Behind Fico, who is running with the disciplined support of his Smer party, and the independent candidate Kiska, the best performers in the polls are Milan Kňažko, a Velvet Revolution leader; Radoslav Procházka, a lawyer and a former member of the Christian Democratic Movement (KDH), both running as independent candidates; as well as Pavol Hrušovský, the candidate of the People’s Platform and former boss of the KDH, who has seen his support dropping in recent polls.

In a 1,868-respondent poll conducted by the Polis agency for the SITA newswire between February 16 and 22, Kiska received 23 percent of the vote compared to the 15.3 percent he collected in January. Kiska would, based on the poll, progress to the second round with Fico, who picked up 38.8 percent. Compared to January, when he had 40.5 percent, Fico dropped in the Polis poll. Kňažko and Procházka came in at 9.5 percent, both followed by Hrušovský, who has lost some of his 9.1 percent support from January. Gyula Bárdos, running for the Party of Hungarian Community (SMK), would get 4.3 percent.

A Median poll conducted for the public service Radio and Television of Slovakia (RTVS) between February 17 and 21 showed only a 3.2-percent difference between Kiska and Fico, who led the race at 35.8 percent with Kiska trailing him at 32.6 percent.
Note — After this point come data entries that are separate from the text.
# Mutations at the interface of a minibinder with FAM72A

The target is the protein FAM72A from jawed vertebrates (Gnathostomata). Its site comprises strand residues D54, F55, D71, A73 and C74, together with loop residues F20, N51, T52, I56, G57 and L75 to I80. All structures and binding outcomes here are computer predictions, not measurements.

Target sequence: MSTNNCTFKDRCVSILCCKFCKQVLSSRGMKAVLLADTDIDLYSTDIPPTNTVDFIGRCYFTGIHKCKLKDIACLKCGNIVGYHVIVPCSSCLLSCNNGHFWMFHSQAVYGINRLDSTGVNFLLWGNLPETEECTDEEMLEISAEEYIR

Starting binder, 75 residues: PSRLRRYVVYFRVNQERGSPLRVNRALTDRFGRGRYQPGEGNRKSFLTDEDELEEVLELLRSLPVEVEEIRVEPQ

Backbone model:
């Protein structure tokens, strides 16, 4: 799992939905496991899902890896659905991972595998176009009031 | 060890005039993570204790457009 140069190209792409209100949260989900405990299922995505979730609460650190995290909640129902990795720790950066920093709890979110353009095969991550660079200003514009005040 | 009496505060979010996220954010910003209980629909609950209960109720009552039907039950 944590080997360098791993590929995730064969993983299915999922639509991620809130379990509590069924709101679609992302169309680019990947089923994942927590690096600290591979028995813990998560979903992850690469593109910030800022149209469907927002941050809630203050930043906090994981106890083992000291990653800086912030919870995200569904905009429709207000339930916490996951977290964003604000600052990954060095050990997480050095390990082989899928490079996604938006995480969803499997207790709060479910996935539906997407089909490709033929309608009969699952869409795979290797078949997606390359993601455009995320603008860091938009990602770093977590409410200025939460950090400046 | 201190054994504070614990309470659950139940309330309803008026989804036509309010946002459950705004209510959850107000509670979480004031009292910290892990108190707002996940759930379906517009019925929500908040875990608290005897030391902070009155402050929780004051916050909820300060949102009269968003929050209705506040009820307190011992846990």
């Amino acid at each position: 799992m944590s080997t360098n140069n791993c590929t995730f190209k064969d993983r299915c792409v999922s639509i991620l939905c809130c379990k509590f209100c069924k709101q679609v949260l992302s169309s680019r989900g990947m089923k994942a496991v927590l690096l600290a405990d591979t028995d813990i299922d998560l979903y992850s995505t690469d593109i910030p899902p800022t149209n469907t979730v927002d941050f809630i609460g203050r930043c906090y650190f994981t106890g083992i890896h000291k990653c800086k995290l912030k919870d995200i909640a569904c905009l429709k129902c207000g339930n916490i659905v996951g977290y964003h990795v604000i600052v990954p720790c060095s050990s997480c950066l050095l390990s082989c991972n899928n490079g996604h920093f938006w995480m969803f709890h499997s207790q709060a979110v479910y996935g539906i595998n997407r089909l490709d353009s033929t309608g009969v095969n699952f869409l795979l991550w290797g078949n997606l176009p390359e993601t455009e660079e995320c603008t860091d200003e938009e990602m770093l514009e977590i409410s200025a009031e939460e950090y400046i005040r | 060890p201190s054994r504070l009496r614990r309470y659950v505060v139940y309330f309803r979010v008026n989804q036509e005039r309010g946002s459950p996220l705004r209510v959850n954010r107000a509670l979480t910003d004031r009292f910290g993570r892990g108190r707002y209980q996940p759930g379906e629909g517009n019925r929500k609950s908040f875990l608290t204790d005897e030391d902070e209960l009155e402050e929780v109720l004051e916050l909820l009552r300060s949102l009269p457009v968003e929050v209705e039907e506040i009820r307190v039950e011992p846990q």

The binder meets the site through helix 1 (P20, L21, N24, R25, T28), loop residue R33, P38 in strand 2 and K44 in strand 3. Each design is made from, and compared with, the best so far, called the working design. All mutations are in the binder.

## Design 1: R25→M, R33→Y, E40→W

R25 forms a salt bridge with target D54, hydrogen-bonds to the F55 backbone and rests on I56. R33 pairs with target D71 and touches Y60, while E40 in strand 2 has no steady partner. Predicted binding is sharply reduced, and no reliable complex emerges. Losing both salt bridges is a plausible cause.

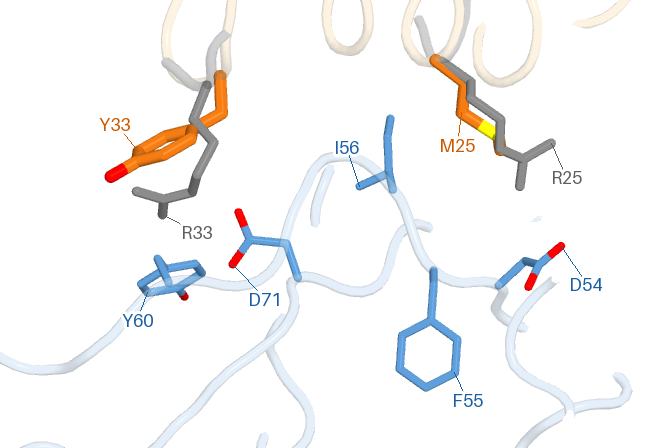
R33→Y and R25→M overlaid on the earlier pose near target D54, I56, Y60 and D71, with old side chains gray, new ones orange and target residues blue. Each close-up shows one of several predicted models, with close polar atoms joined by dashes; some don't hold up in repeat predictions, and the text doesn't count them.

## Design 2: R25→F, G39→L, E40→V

Procházka came in third with 9.2 percent, followed by Kňažko with 7.5 percent and Hrušovský with only 3.4 percent.

A January MVK poll, conducted through personal interviews on 1,106 respondents, showed Fico leading with 40.1 percent followed by Kiska at 13.2 percent, Procházka at 13.6 percent, Hrušovský at 9.0 percent and Kňažko at 8.9 percent.

A poll carried out by the Focus polling agency for RTVS between February 10 and 14 on a sample of 1,012 respondents showed Fico as a first-round winner with 37 percent, followed by Kiska with 20.4 percent and Kňažko in third with 12.9 percent, indicating a growing distance between the two.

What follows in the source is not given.